Wywiad
Hill Records: „Wiedzieliśmy, że Wielkie Joł to miejsce, w którym się odnajdziemy” |WYWIAD
– Dla nas to był wielki zaszczyt.
Przed koncertem Tedego w katowickim MegaClubie, udało się nam złapać na krótką rozmowę ekipę Hill Records – najnowszy nabytek wytwórni Wielkie Joł.
Panowie, jak się czujecie w Wielkim Joł?
Rzepa: Dobrze się czujemy. Jeżeli chodzi o ludzi to jesteśmy jak najbardziej zadowoleni – są świetni. Tak samo popierdoleni jak cała nasza ekipa. Jeśli chodzi o przypasowanie się klimatem, to czujemy się jak w domu.
Dlaczego płyta #maximilion przyjęła się tak słabo?
Rzepa: Jeśli chodzi o tę płytę, to numery zaczynaliśmy robić już bardzo dawno temu, bo o ile dobrze pamiętam, to rok temu powstawały jakieś pierwsze bity. Po czasie był to już dla nas taki odgrzewany kotlet, wiadomo jak jest, jak się już osłuchasz z materiałem. Jak je słuchasz już kolejny raz, to najchętniej wyjebałbyś połowę numerów, nagrałbyś nowe. A że wcześniej już puściliśmy hasło, że będzie taka płyta, to jak już padło "A", to zrobiliśmy też "B".
A promocja?
Rzepa: To też był okres kiedy mieliśmy sporo na głowie – ja zacząłem robić solówkę, tak samo Dahill, dlatego jak to wszystko już się tak nałożyło na siebie, to puściliśmy jej odsłuch, i to wszystko poszło swoimi drogami.
Plany na przyszłość jeśli chodzi o Hill Records? Rozumiem, że zbliżają się dwie solówki?
Rzepa: Nigdy nie planujemy na przyszłość. Wyznaczamy sobie pewne cele, które można modyfikować. Na pewno ja teraz pracuję nad solówką, która jest dla mnie bardzo ważnym materiałem, bo spiąłem się i nagrałem ją w dwa miesiące. Nie jest to żaden odgrzewany kotlet, a świeży materiał, z którego jestem bardzo zadowolony, lada chwila wychodzi drugi klip i premiera.

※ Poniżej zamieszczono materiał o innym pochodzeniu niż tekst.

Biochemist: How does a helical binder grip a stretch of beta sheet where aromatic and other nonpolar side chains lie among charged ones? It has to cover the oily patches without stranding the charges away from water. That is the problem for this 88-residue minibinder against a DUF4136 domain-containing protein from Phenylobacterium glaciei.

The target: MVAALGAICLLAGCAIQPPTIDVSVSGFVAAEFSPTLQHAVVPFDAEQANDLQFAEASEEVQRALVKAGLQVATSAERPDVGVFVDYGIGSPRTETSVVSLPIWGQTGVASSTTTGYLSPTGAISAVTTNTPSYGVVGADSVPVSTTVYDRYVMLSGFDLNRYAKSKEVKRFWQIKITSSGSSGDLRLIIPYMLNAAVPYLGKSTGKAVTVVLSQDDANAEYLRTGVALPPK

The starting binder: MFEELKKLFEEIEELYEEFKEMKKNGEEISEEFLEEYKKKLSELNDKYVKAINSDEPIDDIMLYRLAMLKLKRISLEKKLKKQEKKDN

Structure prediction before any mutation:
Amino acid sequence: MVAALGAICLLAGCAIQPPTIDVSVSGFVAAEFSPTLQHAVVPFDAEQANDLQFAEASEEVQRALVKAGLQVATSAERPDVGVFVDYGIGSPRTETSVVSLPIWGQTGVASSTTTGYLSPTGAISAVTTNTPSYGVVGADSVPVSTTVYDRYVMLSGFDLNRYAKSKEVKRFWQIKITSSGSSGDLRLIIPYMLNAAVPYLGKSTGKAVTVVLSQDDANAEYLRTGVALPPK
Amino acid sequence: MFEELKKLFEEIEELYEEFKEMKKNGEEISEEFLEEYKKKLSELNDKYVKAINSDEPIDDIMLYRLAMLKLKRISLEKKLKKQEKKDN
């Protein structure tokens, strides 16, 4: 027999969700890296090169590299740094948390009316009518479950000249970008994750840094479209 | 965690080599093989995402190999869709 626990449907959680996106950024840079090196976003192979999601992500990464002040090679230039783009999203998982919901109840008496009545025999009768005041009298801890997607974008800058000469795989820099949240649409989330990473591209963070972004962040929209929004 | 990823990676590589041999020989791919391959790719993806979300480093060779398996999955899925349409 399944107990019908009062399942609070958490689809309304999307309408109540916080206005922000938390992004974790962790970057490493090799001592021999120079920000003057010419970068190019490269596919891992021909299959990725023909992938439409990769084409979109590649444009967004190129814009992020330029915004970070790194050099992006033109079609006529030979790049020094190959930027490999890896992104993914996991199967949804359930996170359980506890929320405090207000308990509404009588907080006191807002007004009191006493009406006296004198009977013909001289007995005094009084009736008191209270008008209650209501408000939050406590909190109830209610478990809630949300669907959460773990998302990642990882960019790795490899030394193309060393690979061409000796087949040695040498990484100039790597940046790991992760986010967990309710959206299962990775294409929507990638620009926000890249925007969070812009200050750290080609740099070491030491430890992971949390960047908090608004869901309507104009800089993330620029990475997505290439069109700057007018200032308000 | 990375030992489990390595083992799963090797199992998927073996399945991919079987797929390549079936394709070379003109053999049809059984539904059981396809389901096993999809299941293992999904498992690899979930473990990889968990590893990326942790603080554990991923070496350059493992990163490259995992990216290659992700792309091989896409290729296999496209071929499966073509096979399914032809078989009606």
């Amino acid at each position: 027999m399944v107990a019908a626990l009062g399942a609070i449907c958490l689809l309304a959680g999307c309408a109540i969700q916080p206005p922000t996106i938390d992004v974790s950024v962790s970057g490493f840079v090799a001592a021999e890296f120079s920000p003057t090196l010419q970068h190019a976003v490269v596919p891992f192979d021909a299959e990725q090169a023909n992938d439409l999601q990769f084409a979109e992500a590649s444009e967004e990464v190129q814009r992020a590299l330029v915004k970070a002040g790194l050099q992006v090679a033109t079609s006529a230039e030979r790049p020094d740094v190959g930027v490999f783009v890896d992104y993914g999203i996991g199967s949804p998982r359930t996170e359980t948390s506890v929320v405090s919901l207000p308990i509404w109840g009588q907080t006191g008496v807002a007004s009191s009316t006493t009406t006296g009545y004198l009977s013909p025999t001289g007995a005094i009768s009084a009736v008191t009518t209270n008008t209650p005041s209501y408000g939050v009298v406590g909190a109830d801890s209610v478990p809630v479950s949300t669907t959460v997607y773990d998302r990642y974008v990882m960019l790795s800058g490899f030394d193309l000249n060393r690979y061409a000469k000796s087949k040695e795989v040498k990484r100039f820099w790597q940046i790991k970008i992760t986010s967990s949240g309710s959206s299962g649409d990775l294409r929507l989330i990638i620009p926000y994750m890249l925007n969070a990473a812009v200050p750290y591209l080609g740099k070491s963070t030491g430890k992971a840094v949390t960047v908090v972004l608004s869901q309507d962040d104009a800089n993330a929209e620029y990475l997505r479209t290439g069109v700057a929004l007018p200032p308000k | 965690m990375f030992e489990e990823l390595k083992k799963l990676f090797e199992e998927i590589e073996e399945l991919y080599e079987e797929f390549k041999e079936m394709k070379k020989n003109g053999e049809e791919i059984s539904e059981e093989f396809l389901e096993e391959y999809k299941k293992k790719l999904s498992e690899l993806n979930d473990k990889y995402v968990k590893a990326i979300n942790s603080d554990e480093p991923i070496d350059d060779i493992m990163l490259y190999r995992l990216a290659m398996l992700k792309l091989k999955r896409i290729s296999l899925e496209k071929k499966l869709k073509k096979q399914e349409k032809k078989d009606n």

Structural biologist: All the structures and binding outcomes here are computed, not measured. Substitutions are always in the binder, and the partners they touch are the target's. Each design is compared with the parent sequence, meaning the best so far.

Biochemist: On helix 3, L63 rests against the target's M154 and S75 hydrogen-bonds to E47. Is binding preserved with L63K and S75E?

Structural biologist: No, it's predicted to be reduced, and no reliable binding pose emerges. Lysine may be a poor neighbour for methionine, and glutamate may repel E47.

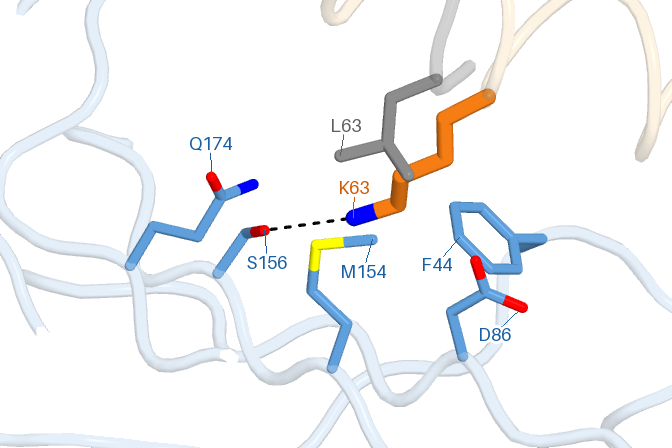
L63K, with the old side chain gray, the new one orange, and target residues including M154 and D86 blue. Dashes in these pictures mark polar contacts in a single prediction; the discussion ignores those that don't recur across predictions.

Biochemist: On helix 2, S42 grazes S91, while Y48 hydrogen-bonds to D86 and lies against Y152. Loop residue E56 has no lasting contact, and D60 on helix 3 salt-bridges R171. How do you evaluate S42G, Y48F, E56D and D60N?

Kiedy możemy się spodziewać premiery?
Rzepa: Nie chciałbym rzucać słowami ani zaklepywać terminów, bo wiadomo jak to jest z fuck up'ami, ale chciałbym, żeby pojawiła się w ciągu maksymalnie półtora miesiąca.
Dahill: Zbieram materiał na swoje solo. Na pewno wyjdzie później, niż solo Rzepy. Składam materiał i myślę, że na jesień powinno już być.
Wydawnictwo również w WJ-ocie?
Rzepa: Oczywiście. Wszystko przez ich i jedna bardzo ważna rzecz – na naszych solówkach producentem będzie Jakim, nasz drugi producent, robi zajebiste bity – jest na co czekać.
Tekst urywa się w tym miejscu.